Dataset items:
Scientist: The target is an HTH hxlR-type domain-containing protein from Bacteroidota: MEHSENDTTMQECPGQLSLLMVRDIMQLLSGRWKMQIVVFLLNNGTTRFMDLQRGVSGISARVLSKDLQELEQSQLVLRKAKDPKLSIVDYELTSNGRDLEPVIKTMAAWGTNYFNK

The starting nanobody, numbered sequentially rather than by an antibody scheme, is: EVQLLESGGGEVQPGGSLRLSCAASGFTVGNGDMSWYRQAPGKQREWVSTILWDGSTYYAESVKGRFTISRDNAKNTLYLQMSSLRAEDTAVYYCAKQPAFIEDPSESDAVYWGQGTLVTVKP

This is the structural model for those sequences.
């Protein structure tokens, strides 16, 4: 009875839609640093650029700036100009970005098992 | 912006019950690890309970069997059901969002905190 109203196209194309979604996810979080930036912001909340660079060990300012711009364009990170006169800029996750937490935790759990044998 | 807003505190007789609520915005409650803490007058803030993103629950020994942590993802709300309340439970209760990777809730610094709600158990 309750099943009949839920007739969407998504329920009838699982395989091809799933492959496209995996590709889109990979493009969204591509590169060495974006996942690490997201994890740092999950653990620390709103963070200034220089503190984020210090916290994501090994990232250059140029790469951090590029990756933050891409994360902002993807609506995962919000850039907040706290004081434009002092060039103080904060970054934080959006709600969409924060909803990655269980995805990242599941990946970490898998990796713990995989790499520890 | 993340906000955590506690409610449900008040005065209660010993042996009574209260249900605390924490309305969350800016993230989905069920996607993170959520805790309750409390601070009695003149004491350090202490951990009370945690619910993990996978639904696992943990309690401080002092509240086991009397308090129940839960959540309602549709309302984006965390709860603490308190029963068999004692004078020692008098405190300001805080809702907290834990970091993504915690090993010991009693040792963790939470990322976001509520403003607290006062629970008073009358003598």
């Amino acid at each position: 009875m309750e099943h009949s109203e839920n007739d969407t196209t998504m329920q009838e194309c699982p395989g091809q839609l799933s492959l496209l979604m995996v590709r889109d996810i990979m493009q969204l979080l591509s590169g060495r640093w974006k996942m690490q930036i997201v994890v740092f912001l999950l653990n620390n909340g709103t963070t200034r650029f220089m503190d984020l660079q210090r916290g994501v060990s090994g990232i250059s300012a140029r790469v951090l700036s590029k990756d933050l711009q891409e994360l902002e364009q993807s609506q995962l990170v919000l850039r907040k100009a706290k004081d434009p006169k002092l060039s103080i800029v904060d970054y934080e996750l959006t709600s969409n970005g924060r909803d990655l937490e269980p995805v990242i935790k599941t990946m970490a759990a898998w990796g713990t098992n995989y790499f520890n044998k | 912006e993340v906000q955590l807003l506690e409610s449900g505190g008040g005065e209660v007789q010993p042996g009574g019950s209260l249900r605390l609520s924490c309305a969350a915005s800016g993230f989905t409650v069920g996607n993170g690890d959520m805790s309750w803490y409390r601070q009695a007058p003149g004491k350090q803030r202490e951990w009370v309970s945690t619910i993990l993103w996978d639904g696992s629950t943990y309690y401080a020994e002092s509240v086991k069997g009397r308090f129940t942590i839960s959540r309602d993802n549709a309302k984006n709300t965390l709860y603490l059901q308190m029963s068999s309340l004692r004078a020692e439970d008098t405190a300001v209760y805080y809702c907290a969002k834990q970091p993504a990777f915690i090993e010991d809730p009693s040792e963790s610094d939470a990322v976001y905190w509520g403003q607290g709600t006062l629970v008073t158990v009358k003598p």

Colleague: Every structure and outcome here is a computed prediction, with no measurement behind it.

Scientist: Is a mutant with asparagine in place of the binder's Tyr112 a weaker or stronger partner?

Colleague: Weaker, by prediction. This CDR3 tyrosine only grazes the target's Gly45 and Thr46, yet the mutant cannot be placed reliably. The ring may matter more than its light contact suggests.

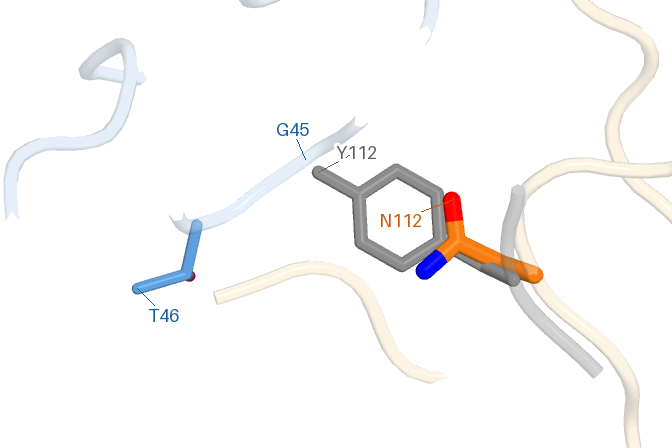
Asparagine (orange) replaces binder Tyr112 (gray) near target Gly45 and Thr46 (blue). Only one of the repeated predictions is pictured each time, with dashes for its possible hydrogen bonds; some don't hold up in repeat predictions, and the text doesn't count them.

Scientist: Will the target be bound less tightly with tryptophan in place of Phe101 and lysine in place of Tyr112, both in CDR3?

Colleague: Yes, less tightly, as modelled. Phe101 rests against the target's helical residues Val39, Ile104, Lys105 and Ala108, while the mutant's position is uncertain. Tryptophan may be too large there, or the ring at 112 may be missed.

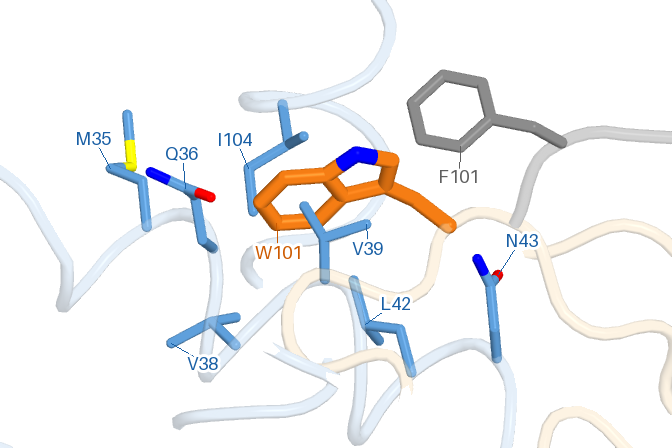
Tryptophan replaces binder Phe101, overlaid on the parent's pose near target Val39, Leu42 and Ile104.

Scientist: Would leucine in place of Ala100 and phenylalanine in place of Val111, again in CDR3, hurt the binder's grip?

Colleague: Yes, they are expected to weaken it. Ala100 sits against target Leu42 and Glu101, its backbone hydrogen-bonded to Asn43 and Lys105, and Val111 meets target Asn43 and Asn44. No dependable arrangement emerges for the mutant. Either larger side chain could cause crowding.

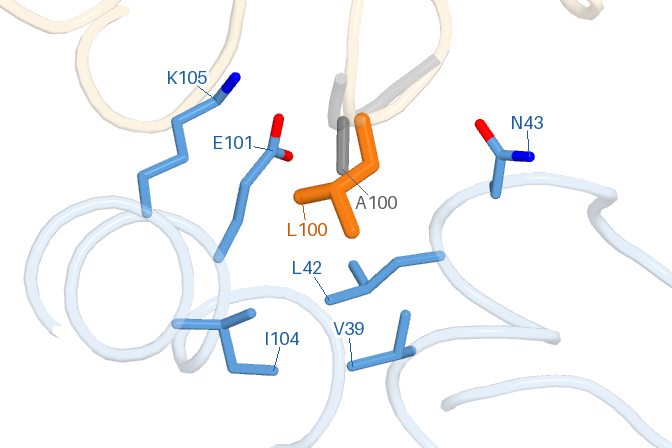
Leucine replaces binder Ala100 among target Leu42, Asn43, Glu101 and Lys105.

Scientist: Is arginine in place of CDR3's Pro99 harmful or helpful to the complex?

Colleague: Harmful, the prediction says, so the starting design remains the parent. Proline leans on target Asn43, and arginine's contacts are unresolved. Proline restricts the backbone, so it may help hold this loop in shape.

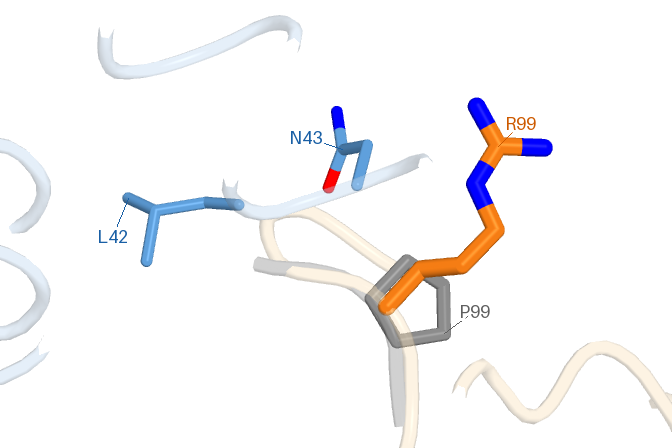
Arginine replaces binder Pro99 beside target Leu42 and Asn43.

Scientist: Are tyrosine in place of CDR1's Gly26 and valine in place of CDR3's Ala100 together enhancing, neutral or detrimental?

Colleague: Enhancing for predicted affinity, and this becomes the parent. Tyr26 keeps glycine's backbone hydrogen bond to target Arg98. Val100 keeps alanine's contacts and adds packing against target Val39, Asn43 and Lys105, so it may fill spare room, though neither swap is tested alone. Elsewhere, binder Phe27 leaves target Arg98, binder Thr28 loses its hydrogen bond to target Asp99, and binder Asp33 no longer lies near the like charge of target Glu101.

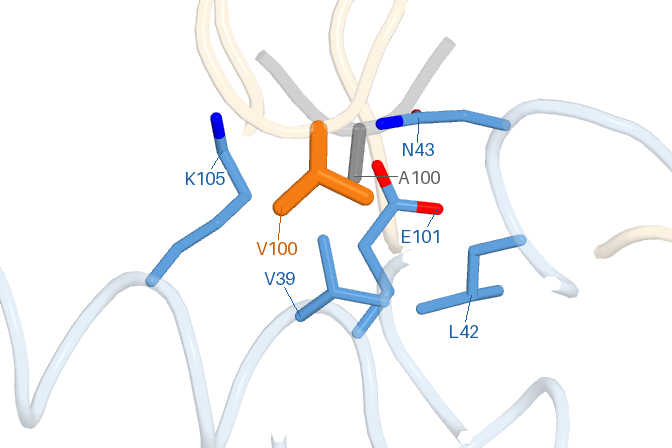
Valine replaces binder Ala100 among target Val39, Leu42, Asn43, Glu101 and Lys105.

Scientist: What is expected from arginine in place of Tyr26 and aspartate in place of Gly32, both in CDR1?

**Work to complete:**
Could you copy the data above exactly, leaving the pictures out?

**Solution:**
Scientist: The target is an HTH hxlR-type domain-containing protein from Bacteroidota: MEHSENDTTMQECPGQLSLLMVRDIMQLLSGRWKMQIVVFLLNNGTTRFMDLQRGVSGISARVLSKDLQELEQSQLVLRKAKDPKLSIVDYELTSNGRDLEPVIKTMAAWGTNYFNK

The starting nanobody, numbered sequentially rather than by an antibody scheme, is: EVQLLESGGGEVQPGGSLRLSCAASGFTVGNGDMSWYRQAPGKQREWVSTILWDGSTYYAESVKGRFTISRDNAKNTLYLQMSSLRAEDTAVYYCAKQPAFIEDPSESDAVYWGQGTLVTVKP

This is the structural model for those sequences.
């Protein structure tokens, strides 16, 4: 009875839609640093650029700036100009970005098992 | 912006019950690890309970069997059901969002905190 109203196209194309979604996810979080930036912001909340660079060990300012711009364009990170006169800029996750937490935790759990044998 | 807003505190007789609520915005409650803490007058803030993103629950020994942590993802709300309340439970209760990777809730610094709600158990 309750099943009949839920007739969407998504329920009838699982395989091809799933492959496209995996590709889109990979493009969204591509590169060495974006996942690490997201994890740092999950653990620390709103963070200034220089503190984020210090916290994501090994990232250059140029790469951090590029990756933050891409994360902002993807609506995962919000850039907040706290004081434009002092060039103080904060970054934080959006709600969409924060909803990655269980995805990242599941990946970490898998990796713990995989790499520890 | 993340906000955590506690409610449900008040005065209660010993042996009574209260249900605390924490309305969350800016993230989905069920996607993170959520805790309750409390601070009695003149004491350090202490951990009370945690619910993990996978639904696992943990309690401080002092509240086991009397308090129940839960959540309602549709309302984006965390709860603490308190029963068999004692004078020692008098405190300001805080809702907290834990970091993504915690090993010991009693040792963790939470990322976001509520403003607290006062629970008073009358003598």
């Amino acid at each position: 009875m309750e099943h009949s109203e839920n007739d969407t196209t998504m329920q009838e194309c699982p395989g091809q839609l799933s492959l496209l979604m995996v590709r889109d996810i990979m493009q969204l979080l591509s590169g060495r640093w974006k996942m690490q930036i997201v994890v740092f912001l999950l653990n620390n909340g709103t963070t200034r650029f220089m503190d984020l660079q210090r916290g994501v060990s090994g990232i250059s300012a140029r790469v951090l700036s590029k990756d933050l711009q891409e994360l902002e364009q993807s609506q995962l990170v919000l850039r907040k100009a706290k004081d434009p006169k002092l060039s103080i800029v904060d970054y934080e996750l959006t709600s969409n970005g924060r909803d990655l937490e269980p995805v990242i935790k599941t990946m970490a759990a898998w990796g713990t098992n995989y790499f520890n044998k | 912006e993340v906000q955590l807003l506690e409610s449900g505190g008040g005065e209660v007789q010993p042996g009574g019950s209260l249900r605390l609520s924490c309305a969350a915005s800016g993230f989905t409650v069920g996607n993170g690890d959520m805790s309750w803490y409390r601070q009695a007058p003149g004491k350090q803030r202490e951990w009370v309970s945690t619910i993990l993103w996978d639904g696992s629950t943990y309690y401080a020994e002092s509240v086991k069997g009397r308090f129940t942590i839960s959540r309602d993802n549709a309302k984006n709300t965390l709860y603490l059901q308190m029963s068999s309340l004692r004078a020692e439970d008098t405190a300001v209760y805080y809702c907290a969002k834990q970091p993504a990777f915690i090993e010991d809730p009693s040792e963790s610094d939470a990322v976001y905190w509520g403003q607290g709600t006062l629970v008073t158990v009358k003598p």

Colleague: Every structure and outcome here is a computed prediction, with no measurement behind it.

Scientist: Is a mutant with asparagine in place of the binder's Tyr112 a weaker or stronger partner?

Colleague: Weaker, by prediction. This CDR3 tyrosine only grazes the target's Gly45 and Thr46, yet the mutant cannot be placed reliably. The ring may matter more than its light contact suggests.

Asparagine (orange) replaces binder Tyr112 (gray) near target Gly45 and Thr46 (blue). Only one of the repeated predictions is pictured each time, with dashes for its possible hydrogen bonds; some don't hold up in repeat predictions, and the text doesn't count them.

Scientist: Will the target be bound less tightly with tryptophan in place of Phe101 and lysine in place of Tyr112, both in CDR3?

Colleague: Yes, less tightly, as modelled. Phe101 rests against the target's helical residues Val39, Ile104, Lys105 and Ala108, while the mutant's position is uncertain. Tryptophan may be too large there, or the ring at 112 may be missed.

Tryptophan replaces binder Phe101, overlaid on the parent's pose near target Val39, Leu42 and Ile104.

Scientist: Would leucine in place of Ala100 and phenylalanine in place of Val111, again in CDR3, hurt the binder's grip?

Colleague: Yes, they are expected to weaken it. Ala100 sits against target Leu42 and Glu101, its backbone hydrogen-bonded to Asn43 and Lys105, and Val111 meets target Asn43 and Asn44. No dependable arrangement emerges for the mutant. Either larger side chain could cause crowding.

Leucine replaces binder Ala100 among target Leu42, Asn43, Glu101 and Lys105.

Scientist: Is arginine in place of CDR3's Pro99 harmful or helpful to the complex?

Colleague: Harmful, the prediction says, so the starting design remains the parent. Proline leans on target Asn43, and arginine's contacts are unresolved. Proline restricts the backbone, so it may help hold this loop in shape.

Arginine replaces binder Pro99 beside target Leu42 and Asn43.

Scientist: Are tyrosine in place of CDR1's Gly26 and valine in place of CDR3's Ala100 together enhancing, neutral or detrimental?

Colleague: Enhancing for predicted affinity, and this becomes the parent. Tyr26 keeps glycine's backbone hydrogen bond to target Arg98. Val100 keeps alanine's contacts and adds packing against target Val39, Asn43 and Lys105, so it may fill spare room, though neither swap is tested alone. Elsewhere, binder Phe27 leaves target Arg98, binder Thr28 loses its hydrogen bond to target Asp99, and binder Asp33 no longer lies near the like charge of target Glu101.

Valine replaces binder Ala100 among target Val39, Leu42, Asn43, Glu101 and Lys105.

Scientist: What is expected from arginine in place of Tyr26 and aspartate in place of Gly32, both in CDR1?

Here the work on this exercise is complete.